Been approx 3 years trying to get answers, mri scans of brain, spine, kneck, blood test, xrays you name it. I saw a, neurologist back in 2021 but said due to no spinal lesions visable couldn’t say it was ms. I’ve recently seen a, nuro surgeon, was referred by the gp due to me constantly saying my legs are numb, I’ve psines, I don’t sleep, I’ve electric shock feelings, tingles, legs feel heavy, arms do, steps are like climbing a mountain, bran fog, exhausted. They thought I’d an issue with my spine but the nuro surgeon said nothing I described was caused by anything physically wrong with my spine. He listened to me and did some tests, with a hammer thing for reflexes and had me pushing him away and standing. He’s now pulling all my mri scans again and referring me back to neurology.

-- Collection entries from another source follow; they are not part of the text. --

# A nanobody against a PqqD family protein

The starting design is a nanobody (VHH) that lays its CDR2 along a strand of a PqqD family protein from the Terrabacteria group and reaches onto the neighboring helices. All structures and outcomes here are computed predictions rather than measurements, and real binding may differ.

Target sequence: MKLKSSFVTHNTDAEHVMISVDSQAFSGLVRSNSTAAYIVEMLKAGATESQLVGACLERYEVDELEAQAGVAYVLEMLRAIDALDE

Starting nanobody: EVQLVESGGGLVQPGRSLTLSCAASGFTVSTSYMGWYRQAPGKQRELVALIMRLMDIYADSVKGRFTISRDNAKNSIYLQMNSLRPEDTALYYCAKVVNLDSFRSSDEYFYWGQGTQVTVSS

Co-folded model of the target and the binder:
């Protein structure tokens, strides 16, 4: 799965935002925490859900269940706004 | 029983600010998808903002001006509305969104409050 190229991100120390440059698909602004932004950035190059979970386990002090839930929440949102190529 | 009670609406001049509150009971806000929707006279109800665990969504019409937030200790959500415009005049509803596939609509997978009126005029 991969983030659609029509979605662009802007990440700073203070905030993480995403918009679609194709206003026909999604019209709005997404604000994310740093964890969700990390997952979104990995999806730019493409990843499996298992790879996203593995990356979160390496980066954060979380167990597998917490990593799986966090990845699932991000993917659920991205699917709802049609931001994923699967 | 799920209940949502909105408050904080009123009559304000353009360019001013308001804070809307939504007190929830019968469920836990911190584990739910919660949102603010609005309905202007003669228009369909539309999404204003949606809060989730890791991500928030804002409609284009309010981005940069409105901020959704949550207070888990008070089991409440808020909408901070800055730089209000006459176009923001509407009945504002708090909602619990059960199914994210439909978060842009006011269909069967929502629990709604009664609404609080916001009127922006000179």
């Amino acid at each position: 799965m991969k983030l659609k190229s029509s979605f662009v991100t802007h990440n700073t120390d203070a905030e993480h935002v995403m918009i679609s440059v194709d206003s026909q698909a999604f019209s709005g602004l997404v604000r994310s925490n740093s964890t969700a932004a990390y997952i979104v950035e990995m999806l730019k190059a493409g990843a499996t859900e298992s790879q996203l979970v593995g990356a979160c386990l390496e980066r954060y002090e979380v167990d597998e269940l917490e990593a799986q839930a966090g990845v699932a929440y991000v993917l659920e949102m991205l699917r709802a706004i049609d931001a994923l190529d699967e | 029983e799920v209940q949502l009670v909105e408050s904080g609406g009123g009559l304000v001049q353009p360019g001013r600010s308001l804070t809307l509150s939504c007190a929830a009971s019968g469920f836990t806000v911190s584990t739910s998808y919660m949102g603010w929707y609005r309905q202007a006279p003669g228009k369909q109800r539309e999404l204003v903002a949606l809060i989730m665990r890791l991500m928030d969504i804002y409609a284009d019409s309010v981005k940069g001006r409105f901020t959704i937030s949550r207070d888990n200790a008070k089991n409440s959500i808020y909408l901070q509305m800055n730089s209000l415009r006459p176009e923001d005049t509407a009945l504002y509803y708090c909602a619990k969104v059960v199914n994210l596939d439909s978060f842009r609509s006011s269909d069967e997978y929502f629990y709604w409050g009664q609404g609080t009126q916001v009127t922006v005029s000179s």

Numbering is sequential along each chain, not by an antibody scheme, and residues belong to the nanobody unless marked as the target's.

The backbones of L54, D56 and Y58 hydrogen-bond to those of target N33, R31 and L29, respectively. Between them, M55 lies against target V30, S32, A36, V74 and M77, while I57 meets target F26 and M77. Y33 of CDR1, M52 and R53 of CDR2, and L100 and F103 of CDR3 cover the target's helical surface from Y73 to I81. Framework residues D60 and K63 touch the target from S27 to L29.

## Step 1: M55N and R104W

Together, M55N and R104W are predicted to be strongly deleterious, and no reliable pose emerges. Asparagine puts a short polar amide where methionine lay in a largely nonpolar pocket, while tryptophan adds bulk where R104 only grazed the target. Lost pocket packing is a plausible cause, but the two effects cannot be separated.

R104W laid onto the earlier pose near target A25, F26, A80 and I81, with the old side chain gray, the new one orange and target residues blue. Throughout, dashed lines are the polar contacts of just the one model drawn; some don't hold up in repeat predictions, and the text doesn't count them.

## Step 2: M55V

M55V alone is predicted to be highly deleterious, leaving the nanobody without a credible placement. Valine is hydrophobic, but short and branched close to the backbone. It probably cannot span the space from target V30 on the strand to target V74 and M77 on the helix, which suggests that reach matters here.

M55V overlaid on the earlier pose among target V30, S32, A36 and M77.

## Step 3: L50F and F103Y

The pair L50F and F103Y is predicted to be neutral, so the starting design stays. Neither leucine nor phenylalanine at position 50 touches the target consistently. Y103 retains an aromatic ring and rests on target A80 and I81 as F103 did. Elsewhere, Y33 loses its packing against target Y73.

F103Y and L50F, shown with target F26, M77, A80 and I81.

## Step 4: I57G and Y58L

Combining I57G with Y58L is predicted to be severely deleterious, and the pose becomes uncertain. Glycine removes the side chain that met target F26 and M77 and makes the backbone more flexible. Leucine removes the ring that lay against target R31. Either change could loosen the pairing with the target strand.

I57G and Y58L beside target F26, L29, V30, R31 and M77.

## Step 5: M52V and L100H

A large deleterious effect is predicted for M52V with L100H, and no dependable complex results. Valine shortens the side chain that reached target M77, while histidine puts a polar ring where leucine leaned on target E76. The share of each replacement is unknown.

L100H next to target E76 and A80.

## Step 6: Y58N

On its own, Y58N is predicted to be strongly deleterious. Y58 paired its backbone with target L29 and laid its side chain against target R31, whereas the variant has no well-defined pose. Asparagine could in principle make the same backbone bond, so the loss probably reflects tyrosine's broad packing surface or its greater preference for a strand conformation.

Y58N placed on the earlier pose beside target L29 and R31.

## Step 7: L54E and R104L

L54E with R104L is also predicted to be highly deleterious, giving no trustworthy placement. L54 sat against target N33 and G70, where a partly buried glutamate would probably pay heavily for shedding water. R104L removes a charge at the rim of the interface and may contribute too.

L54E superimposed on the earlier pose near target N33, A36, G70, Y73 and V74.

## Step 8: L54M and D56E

I’m just fed up my symptoms are still there, they’re worse than 2 years ago especially the numb legs and heavy feeling in my body. I’ve also issues, with swallowing on and of and breathing. It’s all so complicated and because it comes and goes and I’ve noticed triggered by stress I feel ill never get to the bottom of it. I still think it’s Ms I’ve been like this for years on and of flares then it goes. I’m 54.

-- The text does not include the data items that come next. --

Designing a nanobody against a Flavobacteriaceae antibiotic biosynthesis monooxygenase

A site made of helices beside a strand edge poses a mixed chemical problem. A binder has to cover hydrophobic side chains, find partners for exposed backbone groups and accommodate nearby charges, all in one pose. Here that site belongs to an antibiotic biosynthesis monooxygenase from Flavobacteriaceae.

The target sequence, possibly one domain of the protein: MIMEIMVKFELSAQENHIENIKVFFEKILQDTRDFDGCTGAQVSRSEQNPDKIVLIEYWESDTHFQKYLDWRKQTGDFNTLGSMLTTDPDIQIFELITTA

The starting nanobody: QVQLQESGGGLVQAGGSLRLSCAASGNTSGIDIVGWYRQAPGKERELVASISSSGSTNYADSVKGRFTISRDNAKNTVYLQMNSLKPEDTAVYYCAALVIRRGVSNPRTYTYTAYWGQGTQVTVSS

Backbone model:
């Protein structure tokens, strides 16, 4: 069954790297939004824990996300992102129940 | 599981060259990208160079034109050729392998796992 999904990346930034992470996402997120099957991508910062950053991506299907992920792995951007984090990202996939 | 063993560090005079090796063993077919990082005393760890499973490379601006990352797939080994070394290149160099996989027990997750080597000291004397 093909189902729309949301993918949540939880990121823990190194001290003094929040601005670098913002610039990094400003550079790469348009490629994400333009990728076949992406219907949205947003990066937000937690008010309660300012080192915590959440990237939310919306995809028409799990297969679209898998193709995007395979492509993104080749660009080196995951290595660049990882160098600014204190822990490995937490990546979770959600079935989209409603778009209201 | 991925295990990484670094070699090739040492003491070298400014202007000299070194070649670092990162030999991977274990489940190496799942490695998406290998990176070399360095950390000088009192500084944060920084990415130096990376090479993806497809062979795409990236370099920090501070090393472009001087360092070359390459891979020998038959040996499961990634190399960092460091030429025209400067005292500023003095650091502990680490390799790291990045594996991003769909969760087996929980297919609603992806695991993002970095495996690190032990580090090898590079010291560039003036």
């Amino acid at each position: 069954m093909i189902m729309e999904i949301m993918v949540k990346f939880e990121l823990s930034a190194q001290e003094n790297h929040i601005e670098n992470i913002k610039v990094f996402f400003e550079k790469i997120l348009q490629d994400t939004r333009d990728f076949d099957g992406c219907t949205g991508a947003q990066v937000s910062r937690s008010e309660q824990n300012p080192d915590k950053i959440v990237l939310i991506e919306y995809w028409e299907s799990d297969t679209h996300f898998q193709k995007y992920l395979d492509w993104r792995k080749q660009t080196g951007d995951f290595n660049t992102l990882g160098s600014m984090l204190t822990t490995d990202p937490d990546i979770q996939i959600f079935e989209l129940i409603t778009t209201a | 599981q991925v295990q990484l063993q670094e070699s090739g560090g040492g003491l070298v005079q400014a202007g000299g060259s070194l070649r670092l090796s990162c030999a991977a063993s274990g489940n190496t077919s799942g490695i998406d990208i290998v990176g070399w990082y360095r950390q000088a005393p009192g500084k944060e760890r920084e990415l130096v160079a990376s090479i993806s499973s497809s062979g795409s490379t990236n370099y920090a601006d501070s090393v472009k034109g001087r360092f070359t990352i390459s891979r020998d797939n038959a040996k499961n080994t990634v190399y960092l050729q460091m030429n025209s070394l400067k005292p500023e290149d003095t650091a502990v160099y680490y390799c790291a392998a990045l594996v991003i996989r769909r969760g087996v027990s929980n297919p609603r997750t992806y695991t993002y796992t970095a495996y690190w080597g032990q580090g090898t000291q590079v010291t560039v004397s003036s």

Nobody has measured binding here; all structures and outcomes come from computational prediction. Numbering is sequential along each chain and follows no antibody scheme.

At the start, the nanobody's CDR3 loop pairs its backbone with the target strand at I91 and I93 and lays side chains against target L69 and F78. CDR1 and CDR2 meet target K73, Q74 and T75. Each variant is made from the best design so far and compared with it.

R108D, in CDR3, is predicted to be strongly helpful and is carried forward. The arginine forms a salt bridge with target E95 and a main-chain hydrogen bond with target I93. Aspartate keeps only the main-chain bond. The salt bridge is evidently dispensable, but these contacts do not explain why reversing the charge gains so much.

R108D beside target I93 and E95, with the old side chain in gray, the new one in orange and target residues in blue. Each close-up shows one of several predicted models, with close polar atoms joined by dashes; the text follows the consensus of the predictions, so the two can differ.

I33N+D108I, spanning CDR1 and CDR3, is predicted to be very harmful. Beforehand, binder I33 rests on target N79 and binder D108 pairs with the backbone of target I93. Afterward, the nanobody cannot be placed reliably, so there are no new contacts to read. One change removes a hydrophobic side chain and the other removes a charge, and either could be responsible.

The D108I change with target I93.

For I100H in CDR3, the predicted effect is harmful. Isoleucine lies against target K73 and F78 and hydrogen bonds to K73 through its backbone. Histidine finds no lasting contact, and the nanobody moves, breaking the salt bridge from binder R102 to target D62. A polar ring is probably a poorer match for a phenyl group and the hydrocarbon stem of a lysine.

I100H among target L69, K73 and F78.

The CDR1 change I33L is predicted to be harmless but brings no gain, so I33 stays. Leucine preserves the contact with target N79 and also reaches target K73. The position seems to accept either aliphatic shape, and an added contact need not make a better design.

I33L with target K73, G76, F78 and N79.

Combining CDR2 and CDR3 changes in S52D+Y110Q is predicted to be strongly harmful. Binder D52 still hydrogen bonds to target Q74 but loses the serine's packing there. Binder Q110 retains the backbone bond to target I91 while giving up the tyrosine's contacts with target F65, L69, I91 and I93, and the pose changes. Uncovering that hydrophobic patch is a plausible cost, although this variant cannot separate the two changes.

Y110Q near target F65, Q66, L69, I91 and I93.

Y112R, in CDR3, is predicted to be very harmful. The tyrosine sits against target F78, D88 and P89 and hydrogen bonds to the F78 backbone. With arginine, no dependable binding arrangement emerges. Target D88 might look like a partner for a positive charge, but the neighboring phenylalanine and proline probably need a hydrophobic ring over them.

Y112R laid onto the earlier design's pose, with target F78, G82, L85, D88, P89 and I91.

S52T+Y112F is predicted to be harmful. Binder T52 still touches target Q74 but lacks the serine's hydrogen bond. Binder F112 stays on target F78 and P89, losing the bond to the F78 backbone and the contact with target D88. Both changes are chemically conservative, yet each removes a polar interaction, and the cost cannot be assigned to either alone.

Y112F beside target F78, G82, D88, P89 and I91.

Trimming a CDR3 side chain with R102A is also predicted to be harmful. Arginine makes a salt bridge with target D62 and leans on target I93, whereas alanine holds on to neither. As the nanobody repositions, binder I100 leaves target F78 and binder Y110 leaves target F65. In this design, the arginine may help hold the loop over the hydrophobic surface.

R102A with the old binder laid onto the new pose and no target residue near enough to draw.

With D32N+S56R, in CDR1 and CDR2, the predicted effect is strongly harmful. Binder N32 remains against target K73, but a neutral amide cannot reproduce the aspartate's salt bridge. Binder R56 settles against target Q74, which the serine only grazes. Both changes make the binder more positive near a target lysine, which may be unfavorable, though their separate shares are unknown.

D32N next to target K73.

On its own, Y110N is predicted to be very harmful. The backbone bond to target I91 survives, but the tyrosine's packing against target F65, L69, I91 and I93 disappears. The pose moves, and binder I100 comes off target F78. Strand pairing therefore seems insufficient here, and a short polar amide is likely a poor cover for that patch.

Hi Paula, Mmm…it does need further investigation I think.
From early onset of symptoms ie mobility problems, bladder and bowel accidents, stiffness, spasms…I had many tests…MRIs, LPs, EMG etc, but nothing to prove PPMS.
22 years till I got my Diagnosis of Rare Spinal PPMS, as I went to a Liverpool specialist neuro hospital.
Keep fighting chick.
Boudsx
Thanks for reply.
I’ve had bladder issues too for years I felt like I was, desperate for the loo but would only pass a small amount I’d sometimes, go to the loo over a dozen times through the night, then that altered to feeling like I’d to push and force my pee out. I’d tell Dr’s but no one listened. Three years ago after a really upsetting stressful time… lost my sister to brain cancer… my symptoms really took of. My eye started to twitch and didn’t stop for 6 month, my throat was as if it was constantly closing and chocking me, I’d horrendous pain especially in my hips, electric shock feelings in random places. I again approached my gp and said could this be ms. Had scans, bloods slsorys. I did have numerous white spots on my brain but no one bothered, plus the neurologist thought they’d seen a, lesion on spine but then that disappeared. I was just told I was stressed. But some days I’m that exhausted even breathing in exhausts me.
I’ll just have to go with the flow and see what happens.